Eskiden de kamuda kadroya alınan insanlar dolayısıyla yaşanan sorunlar vardı. İnsanlar oturuyor evlerinde, bir şeyle ilgilenmiyorlar. CHP’li veya değil herhangi bir sorumluluk almıyorlar. Bu sorumluluğu almayan insanlara kadro verilecek fakat bu insanlar kadroyu hak etmiyorlar ki. Mesela Tekirdağ Büyükşehir Belediyesi’nde 400 tane işçi sendikaya örgütlendi. Sendika toplantısında işçilerden biri diyor ki; “Ben sendikalı olmaktan rahatsızım, bir şey yapmak istemiyorum. Birinin torpili ile buraya girdim. O kişide sıkıntı yaşasın istemiyorum. O yüzden bu işe karışmayacağım.” Ben de diyorum ki, bu insan kadro verilecek dürüstlük de bir insan mıdır? O zaman sendikayı bıraksın, kendi akrabası baksın ona. Taşeron olarak çalışmaya da devam etsin. Diğer işçilerin günahı ne? Hak arayan insanların günahı ne? Biz direnen insanlarız, başka bir yere ait değiliz. Sendika toplu iş sözleşmesi yapınca, cebine 180 lira koymasını biliyor. O zaman bunu da almasınlar. İşte böyle insanlara kadro verilecek. Direnen insanlar ise dışarıda kalacaklar. Eğer bu yapılırsa sonuçları oldukça ağır olacak. Boşu boşuna kadro verecek. Kaş yapayım derken göz çıkaracak. Biz direnen insanlar olarak bu durumdan çok rahatsızız.

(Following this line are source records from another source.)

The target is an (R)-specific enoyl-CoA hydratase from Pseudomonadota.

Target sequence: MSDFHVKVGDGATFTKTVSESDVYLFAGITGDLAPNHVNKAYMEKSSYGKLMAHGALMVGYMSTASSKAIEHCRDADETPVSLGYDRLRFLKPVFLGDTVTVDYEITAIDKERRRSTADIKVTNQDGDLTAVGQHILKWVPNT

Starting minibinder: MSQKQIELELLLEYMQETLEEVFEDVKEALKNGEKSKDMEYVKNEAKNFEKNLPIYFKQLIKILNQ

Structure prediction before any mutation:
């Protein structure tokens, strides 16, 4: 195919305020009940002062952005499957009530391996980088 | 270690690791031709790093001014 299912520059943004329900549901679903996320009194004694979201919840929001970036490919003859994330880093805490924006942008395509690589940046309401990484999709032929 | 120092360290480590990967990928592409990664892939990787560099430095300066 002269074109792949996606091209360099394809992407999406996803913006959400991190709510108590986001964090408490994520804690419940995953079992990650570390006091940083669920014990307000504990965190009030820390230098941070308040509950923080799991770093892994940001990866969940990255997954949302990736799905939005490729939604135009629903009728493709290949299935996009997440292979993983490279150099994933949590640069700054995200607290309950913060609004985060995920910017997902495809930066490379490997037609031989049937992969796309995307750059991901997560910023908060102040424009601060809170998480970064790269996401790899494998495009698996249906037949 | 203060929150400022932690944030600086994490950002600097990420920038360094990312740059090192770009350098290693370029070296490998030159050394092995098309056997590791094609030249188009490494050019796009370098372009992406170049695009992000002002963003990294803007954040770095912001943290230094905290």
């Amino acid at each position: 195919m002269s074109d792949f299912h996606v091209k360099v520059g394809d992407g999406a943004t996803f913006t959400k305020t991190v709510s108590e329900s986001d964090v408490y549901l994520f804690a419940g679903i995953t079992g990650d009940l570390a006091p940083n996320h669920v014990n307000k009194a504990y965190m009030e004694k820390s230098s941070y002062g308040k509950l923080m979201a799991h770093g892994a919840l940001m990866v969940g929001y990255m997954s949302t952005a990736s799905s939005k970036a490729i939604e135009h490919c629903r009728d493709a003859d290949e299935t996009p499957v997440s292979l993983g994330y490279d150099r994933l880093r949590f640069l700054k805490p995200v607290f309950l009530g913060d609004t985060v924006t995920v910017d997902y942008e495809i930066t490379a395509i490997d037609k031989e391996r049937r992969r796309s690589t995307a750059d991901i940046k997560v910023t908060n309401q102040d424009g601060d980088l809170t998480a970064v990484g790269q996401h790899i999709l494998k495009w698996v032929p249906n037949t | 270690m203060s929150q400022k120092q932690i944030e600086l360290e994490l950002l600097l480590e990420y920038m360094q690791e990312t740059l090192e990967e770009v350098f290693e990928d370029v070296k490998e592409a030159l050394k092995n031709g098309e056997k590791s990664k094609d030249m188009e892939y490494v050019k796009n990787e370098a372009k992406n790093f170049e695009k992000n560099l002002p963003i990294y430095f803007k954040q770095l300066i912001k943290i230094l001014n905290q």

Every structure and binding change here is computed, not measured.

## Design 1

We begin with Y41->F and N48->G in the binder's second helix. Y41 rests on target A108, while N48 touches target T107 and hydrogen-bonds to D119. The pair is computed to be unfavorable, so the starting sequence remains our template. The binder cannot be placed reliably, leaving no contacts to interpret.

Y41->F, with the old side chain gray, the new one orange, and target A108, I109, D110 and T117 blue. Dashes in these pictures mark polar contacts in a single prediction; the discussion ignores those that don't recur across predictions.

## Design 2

Direnen insanlar işsiz kalıyor, kadrolar cemaatçiler ile dolduruluyor

Direnişi alanlar belirler, sokaklar belirler. Sorumluluk almayı öğrenirsin, pratik çözümler üretirsin. Sen direniyorsun, gel belediyeye bulunduğu şehirdeki herkesi örgütle, organizasyonunu kur, ben sana kadro ile CHP ile destek vereceğim demesi gerekir. İş mi yok? Bir stant açsınlar, CHP destek olsun, biz de bütün alanı örgütleyelim. Bunları yapmıyorlar, ne kadar ipsiz sapsız, cemaatçi, tarikatçı, kadroya aldıktan sonra çalışmayacak, insanlara zulüm edecek insan var, teker teker kadrolaştırarak dolduruyorlar. Kimseyi kırmayayım diyorlar da biz direnenlere yazık günah değil mi? Cemal Bilgin 1 senedir Çapa Tıp Fakültesi’nde direniyor. Bu adam 10 ay maaş aldı. Şu an işsiz geziyor. Bu adamın hakkı değil mi? Direnmiş, samimiyetini ortaya koymuş. Bu nasıl olacak? Yukardan inme devlet gözüyle bakıyorsan, o zaman sendikalaştırma çünkü nasılsa vereceksin bu hakkı. Bu sendikalaşmayı yaratan CHP’nin kendisi, direnen işçilerin kendisi. Sendikacıları, CHP’nin içinde gönüllü olanları, samimi olanlar işe sokarak ve bir araya getirerek sendikalı yaptılar insanları. Sendikanın mücadelesine yazık, tarihine yazık. Tüm mesele bunlardan ibaret.